Australian lean grinding beef prices in the US rose to their highest level in A$ terms in five months last week, driven mostly by currency movement, but also a little by increased demand and higher US$ prices.
Our 90CL frozen cow beef last week was quoted at A407.4c/kg, the best figure seen since February 21.
In US$ terms, imported beef prices were also modestly higher, with CIF prices gaining US1-2c/lb compared to the week prior, rising to US181.5c. That’s still well behind this time last year, when the price was US194c. At that time, the A$ currency factor was a lot more kind to US buyers, with the A$ then still worth US103.65c, more than US12c above today’s value.
Steiner Consulting’s weekly US imported beef report said market participants last week indicated that business appeared to be somewhat better, with end-users inquiring for product delivering for August and early September.

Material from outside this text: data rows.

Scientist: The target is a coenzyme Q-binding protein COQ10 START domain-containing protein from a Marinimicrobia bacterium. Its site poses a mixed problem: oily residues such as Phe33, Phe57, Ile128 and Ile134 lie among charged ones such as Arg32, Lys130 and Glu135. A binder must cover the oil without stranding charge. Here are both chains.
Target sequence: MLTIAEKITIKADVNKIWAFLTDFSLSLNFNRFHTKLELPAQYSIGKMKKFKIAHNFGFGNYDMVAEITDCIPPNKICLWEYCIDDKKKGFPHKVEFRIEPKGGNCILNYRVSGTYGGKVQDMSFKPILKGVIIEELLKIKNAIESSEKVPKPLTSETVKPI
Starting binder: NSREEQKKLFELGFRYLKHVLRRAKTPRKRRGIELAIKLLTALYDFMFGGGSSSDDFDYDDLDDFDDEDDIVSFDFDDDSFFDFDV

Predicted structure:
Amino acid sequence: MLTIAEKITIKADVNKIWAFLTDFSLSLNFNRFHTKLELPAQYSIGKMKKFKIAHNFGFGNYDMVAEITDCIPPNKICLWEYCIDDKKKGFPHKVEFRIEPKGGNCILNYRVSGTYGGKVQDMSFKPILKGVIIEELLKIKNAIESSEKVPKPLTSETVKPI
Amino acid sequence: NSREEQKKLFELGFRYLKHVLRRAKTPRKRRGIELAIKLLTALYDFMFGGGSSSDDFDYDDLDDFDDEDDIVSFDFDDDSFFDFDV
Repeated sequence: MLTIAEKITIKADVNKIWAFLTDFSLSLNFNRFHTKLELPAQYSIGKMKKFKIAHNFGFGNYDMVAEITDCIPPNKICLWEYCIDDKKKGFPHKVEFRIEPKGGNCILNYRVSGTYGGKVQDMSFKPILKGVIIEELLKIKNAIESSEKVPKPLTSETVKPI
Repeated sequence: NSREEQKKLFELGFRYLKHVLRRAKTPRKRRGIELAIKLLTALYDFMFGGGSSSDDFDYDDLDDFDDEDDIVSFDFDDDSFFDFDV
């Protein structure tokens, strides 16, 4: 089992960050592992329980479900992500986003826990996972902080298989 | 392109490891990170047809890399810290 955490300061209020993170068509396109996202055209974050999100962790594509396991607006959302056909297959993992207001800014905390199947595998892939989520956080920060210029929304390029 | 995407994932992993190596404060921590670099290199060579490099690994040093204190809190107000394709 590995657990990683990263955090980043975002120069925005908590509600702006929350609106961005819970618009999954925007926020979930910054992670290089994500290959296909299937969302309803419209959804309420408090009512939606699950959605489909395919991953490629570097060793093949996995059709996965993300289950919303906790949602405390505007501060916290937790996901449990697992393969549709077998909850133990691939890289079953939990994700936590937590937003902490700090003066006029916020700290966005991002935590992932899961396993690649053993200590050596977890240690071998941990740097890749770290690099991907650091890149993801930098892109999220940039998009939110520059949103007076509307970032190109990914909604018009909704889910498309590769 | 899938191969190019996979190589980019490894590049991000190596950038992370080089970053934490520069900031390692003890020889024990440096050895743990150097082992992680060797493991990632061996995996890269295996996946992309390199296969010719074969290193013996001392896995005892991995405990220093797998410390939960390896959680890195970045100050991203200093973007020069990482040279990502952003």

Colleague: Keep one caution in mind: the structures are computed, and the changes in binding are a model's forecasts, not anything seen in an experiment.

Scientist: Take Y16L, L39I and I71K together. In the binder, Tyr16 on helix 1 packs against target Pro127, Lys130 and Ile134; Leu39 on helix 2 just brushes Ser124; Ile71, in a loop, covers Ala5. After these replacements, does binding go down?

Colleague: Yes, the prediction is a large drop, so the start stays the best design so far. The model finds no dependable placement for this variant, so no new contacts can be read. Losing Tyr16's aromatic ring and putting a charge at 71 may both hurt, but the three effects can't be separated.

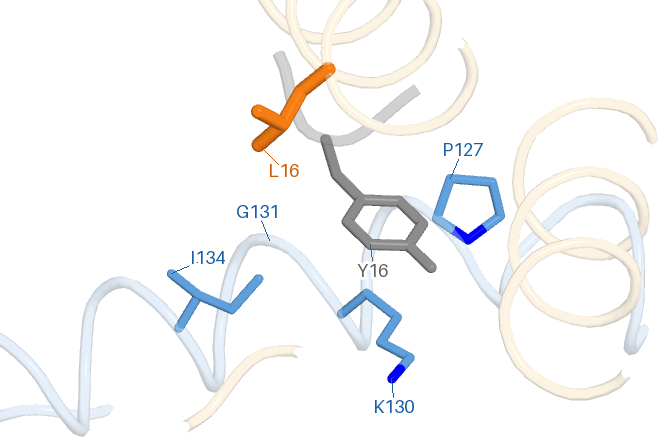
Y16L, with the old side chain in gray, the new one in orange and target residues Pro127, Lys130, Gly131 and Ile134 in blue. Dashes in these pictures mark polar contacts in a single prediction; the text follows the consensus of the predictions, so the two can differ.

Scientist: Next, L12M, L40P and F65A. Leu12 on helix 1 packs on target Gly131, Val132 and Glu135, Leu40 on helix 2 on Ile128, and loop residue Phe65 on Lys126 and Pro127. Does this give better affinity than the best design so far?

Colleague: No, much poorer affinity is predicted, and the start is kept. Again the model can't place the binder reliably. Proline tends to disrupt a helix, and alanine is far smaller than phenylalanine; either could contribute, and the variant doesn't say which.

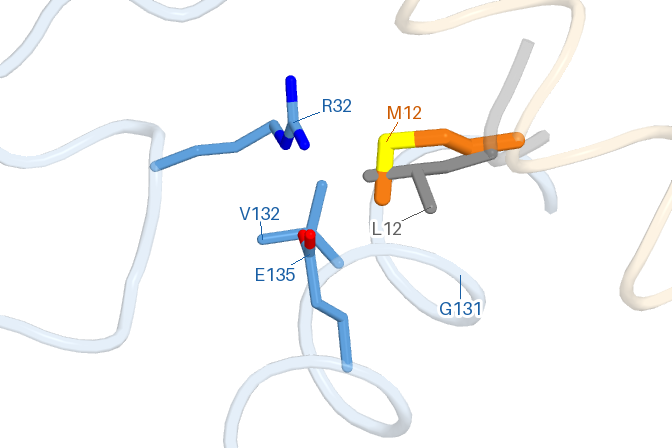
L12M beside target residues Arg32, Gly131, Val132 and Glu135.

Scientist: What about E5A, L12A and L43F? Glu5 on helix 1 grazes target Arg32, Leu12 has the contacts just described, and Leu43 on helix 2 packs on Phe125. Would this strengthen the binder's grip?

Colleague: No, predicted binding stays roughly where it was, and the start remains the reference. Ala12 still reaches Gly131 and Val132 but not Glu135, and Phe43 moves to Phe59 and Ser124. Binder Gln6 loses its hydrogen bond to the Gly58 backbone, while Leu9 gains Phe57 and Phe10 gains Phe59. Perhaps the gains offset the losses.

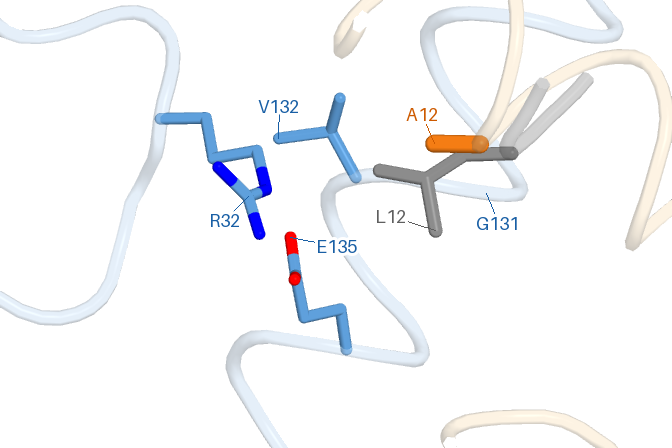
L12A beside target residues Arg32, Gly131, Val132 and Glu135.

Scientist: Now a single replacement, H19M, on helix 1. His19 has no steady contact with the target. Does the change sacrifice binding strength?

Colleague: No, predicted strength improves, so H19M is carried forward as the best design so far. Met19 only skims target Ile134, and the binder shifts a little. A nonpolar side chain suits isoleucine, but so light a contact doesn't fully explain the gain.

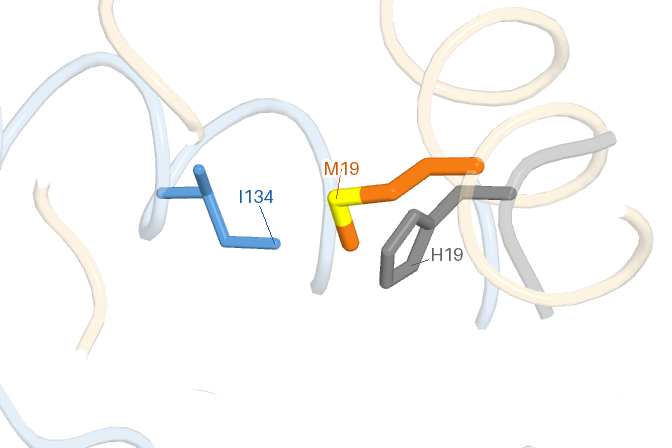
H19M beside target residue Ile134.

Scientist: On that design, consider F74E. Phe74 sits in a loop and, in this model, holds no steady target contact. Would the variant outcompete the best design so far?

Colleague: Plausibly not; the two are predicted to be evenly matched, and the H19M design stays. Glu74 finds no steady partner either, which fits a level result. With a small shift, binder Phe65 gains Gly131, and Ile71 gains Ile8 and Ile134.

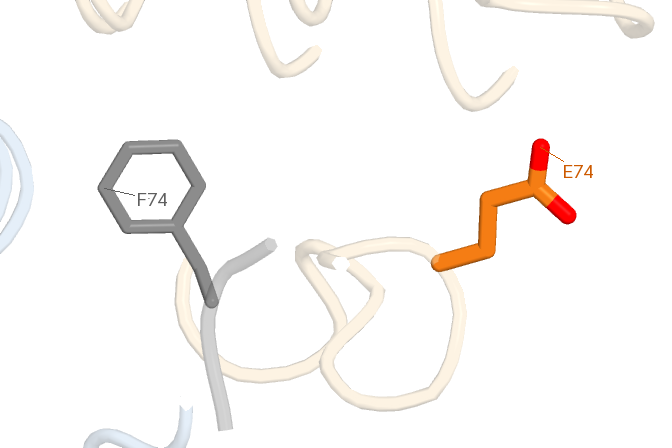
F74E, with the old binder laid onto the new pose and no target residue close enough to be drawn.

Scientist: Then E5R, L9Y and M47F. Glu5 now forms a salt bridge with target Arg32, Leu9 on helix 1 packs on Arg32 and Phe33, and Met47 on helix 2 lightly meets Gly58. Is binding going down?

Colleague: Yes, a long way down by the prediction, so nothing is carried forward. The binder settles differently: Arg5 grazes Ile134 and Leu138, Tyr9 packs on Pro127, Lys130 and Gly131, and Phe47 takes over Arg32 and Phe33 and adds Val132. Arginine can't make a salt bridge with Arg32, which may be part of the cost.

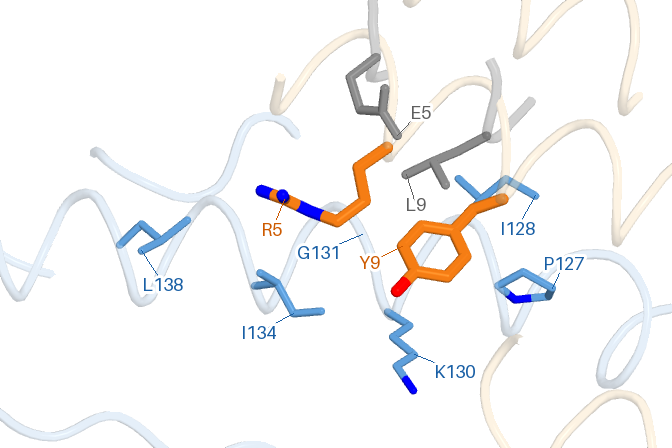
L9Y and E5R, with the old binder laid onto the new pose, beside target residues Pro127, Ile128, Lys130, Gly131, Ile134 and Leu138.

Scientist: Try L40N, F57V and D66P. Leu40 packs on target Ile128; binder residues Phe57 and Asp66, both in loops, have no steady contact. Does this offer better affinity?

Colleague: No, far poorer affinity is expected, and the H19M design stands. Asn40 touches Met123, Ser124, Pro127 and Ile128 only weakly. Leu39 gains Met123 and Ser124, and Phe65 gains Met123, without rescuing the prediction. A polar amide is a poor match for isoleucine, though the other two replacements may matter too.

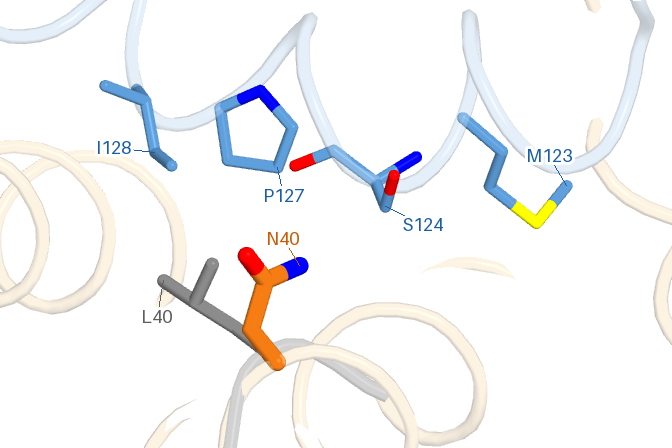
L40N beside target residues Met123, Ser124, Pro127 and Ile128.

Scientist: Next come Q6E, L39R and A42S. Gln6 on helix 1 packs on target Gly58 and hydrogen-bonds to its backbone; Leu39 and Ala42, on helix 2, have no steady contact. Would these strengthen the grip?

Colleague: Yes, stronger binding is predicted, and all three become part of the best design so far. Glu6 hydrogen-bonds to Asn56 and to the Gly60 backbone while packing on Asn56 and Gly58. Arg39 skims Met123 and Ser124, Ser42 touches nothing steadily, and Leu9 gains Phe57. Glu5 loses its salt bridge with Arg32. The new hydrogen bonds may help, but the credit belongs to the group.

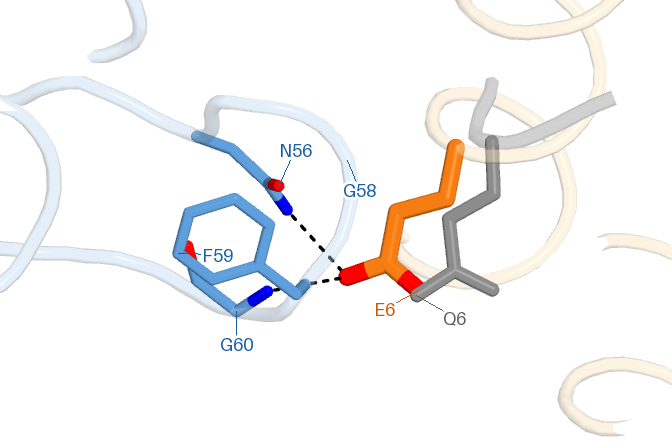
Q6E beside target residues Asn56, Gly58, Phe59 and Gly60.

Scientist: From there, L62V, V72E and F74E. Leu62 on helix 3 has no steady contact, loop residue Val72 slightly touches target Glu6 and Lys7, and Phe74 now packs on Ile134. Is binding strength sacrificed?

There also appeared to be some interest for grinding beef for fourth-quarter needs.
“Some end-users certainly are looking at the possibility that US cow meat supplies could be tighter later in the year, and higher domestic US cattle prices for Q4 are also supportive of grinding beef prices later in the year,” Steiner’s report said.
Imported beef cuts had been steady for much of the northern hemisphere summer, but there appeared to be some upward momentum. US packers had increased asking prices for rounds and chucks now that middle meats had collapsed.
US packer margins did not appear to be as rosy as they were in late May and June, the report said. The USDA Choice cut-out dropped 2pc compared to the previous week and is now down 10pc compared to levels in late May.
Steiner’s report said while lean grinding beef prices had been for the most part steady in recent weeks, the price of fat beef trimmings continued to move sharply higher, now standing at around US110c/lb, more than double year-ago levels.
That’s being driven mostly by tight spot supplies and those looking for additional loads are finding that they needed to pay significant premiums to secure them, the report said.
“But while true, that answer fails to give a proper picture of what is really going on. We think that, in part, the recent spike in fat trim prices reflects the work that US packers have done in the last 12 months to:
- eliminate the backlog of product that accumulated after the Lean Finely Textured Beef debacle last year as well as the effects from the bankruptcy of one of the largest buyers of grinding beef in the US;
- packers also have been able to increase the supply of 50CL beef that they price off the sheet; and
- the slow increase in the production of LFTB and LFTB like production,” Steiner said.
The changing face of Australian loin exports
In its weekly bulletin issued this morning, Meat & Livestock Australia makes some interesting comment about the rise of developing markets for Australian export beef seen this year, and the impact this is having on export destination for higher-value loin cuts.
The shift in exports away from Japan, Korea and the US has not only been felt across commodity frozen beef exports, but also in high value loin cuts, MLA’s report said.
In 2002-03, Australian loin exports (striploin, cube roll and tenderloin), were dominated by shipments to Japan (38pc of total), the US (25pc), Canada (11pc) and Taiwan (6pc).
Fast forward to 2012-13, the export environment for loin cuts is different, with Japan (28pc), the US (11pc), Korea (10pc), the EU (8pc) and the Middle East (7pc) taking large quantities of Australian loin cuts.
The emergence of the EU and the Middle East, in particular, over the past three years has provided a high value outlet for Australian loin cuts, as shipments to Japan and the US slow (see graph).
In 2012-13, the EU took 5000 tonnes of Australian loins, up 21pc year-on-year. This has come on the back of the expansion in grainfed exports to the market, as Australia capitalises on increased access to the EU under the expanded EU grainfed beef quota.
Loin exports to the Middle East surged to 4200t, up 57pc, as Saudi Arabia took large quantities of Australian beef (1400t), while the United Arab Emirates (1700t), and Qatar (400t) also took significant volumes, MLA’s report said.
The emergence of the EU and the Middle East as large and growing markets for Australian loin cuts has provided the Australian industry with valuable alternatives as the exports to traditional markets face difficulties.